**WHAT YOU ARE ASKED TO DO**
Compute the number of lines in the following data that include the word "lies", and output that number alone.

Saved data entries
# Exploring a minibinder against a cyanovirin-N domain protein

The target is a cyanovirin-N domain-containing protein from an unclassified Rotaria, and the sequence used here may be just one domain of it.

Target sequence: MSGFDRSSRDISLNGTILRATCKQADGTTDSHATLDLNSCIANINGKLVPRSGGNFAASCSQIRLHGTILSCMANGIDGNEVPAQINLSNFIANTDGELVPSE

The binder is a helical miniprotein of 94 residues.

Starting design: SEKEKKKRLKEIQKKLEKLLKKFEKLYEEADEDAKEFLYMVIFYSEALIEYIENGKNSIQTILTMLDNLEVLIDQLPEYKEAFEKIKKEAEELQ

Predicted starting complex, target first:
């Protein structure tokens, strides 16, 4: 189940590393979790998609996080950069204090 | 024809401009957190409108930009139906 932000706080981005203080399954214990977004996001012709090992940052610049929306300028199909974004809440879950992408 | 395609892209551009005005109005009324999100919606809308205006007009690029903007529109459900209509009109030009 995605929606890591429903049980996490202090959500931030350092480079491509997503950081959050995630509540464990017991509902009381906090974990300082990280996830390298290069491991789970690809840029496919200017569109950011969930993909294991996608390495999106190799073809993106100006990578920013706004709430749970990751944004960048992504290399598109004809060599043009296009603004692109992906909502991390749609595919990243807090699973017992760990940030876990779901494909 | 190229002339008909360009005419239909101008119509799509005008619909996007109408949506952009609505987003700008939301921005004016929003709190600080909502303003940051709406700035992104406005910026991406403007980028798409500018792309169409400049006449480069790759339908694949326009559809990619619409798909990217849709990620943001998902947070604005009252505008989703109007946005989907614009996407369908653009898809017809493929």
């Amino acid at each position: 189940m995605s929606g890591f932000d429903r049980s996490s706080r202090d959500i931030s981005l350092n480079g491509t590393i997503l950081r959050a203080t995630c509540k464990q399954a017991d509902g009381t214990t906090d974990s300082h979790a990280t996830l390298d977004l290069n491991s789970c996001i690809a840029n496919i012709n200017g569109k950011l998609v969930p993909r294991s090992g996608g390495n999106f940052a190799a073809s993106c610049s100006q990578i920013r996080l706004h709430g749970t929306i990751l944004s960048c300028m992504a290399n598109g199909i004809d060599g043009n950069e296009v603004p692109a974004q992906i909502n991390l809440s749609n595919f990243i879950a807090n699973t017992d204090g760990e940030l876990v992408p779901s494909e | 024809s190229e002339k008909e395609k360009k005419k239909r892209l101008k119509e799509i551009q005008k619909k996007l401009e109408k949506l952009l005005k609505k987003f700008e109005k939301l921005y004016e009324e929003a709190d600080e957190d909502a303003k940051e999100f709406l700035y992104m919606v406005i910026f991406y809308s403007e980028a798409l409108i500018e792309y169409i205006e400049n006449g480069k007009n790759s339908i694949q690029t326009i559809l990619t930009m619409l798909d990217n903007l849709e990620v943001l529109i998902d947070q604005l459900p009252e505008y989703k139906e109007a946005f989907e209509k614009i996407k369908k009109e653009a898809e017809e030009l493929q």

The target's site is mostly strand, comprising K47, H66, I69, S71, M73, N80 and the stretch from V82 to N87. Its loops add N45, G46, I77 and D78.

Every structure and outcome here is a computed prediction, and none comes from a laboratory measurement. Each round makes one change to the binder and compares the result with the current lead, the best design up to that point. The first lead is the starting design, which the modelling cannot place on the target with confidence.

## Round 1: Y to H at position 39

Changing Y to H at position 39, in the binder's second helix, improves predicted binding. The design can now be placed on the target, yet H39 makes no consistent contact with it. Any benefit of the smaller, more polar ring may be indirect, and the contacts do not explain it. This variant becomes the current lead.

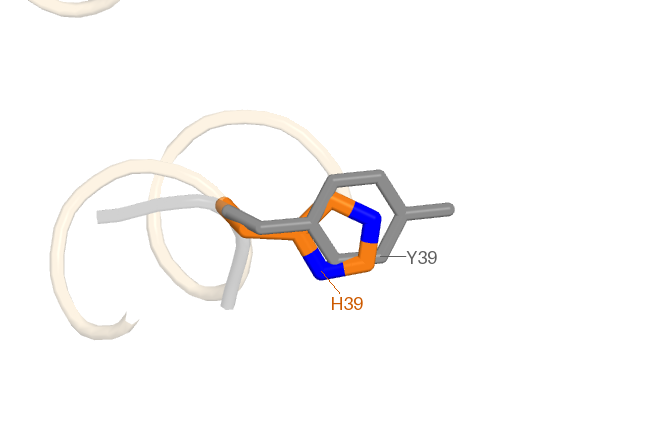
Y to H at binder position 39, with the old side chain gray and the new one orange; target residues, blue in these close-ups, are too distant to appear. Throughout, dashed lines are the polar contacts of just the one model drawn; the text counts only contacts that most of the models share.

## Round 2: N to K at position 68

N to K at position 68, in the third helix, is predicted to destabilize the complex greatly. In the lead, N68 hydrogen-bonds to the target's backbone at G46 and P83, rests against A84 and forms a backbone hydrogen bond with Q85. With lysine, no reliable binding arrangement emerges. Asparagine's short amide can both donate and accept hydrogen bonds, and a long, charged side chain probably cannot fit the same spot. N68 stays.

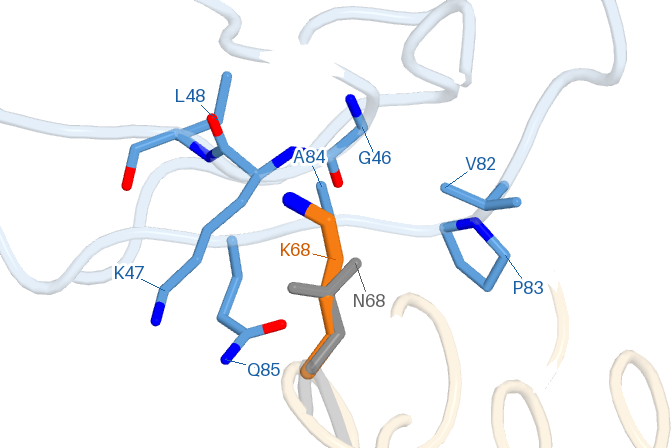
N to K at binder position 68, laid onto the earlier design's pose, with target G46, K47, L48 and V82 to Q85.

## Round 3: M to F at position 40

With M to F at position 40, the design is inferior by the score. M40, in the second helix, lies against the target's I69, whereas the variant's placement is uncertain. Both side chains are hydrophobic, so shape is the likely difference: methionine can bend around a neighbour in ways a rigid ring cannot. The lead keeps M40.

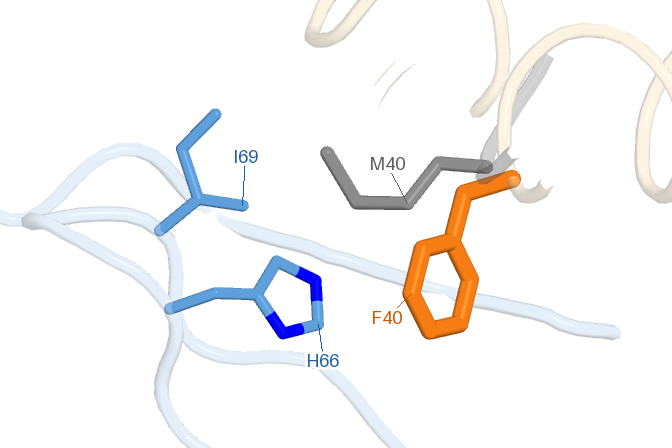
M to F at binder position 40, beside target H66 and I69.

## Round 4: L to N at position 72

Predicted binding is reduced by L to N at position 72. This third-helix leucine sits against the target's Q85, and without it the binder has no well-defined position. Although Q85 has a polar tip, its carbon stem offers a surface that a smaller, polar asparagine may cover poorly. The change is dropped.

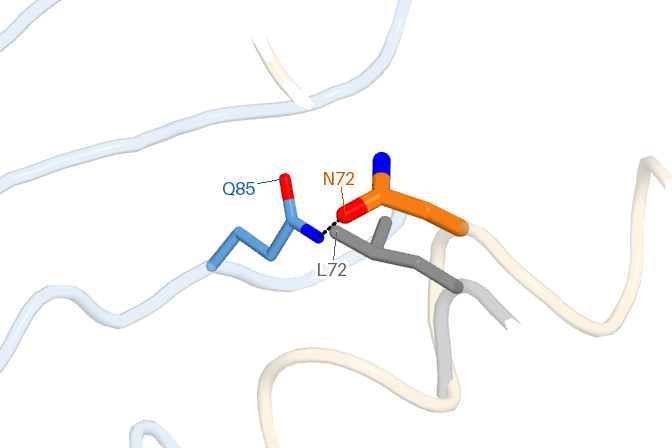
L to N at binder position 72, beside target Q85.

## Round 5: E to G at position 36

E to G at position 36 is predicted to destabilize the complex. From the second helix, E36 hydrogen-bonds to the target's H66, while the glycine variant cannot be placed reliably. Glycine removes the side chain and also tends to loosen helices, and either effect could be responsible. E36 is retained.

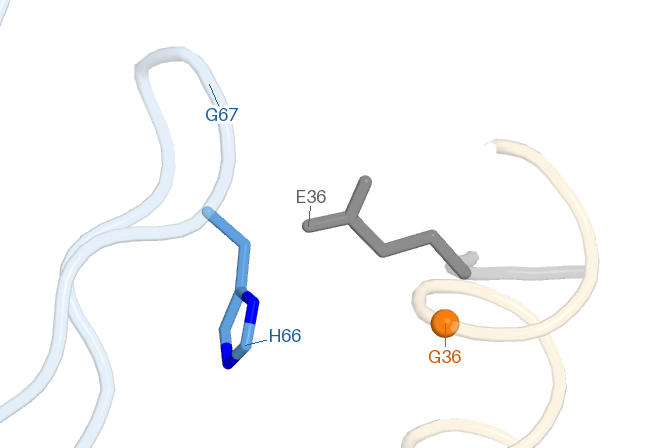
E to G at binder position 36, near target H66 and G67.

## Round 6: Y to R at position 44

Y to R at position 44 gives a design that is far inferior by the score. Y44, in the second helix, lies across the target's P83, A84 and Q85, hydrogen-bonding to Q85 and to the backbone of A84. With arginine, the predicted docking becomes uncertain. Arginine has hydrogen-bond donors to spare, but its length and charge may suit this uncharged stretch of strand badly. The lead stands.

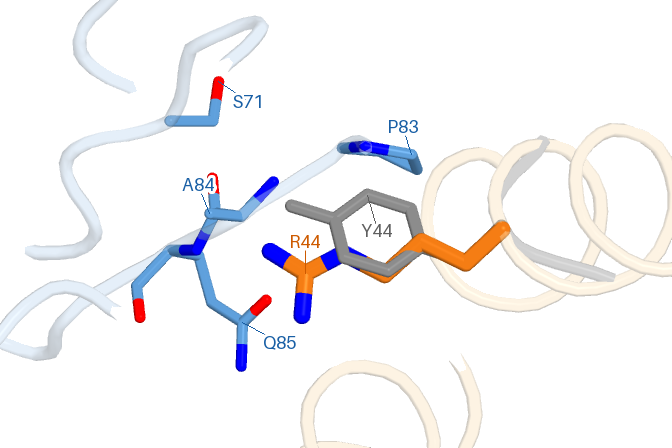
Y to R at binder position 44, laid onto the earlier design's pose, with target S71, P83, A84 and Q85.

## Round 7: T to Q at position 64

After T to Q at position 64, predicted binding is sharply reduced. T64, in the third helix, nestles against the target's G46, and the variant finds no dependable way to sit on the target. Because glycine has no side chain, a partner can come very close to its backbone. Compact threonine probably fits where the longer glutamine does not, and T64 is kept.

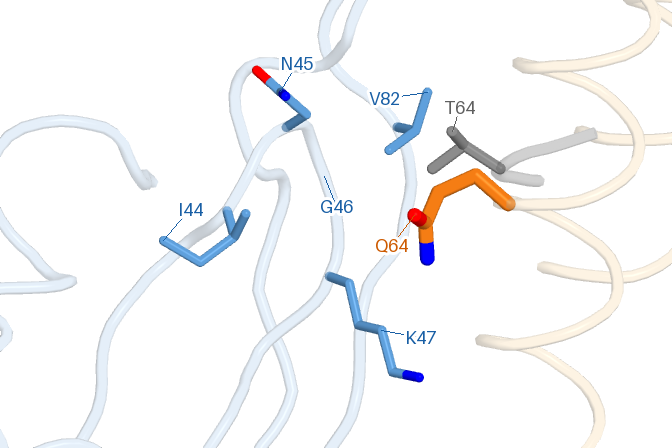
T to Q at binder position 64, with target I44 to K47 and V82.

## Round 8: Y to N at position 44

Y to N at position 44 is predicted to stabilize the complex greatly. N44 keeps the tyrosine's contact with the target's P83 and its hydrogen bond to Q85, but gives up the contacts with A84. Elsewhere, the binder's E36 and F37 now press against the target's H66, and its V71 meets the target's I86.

**RESULT OF THIS EXERCISE**
2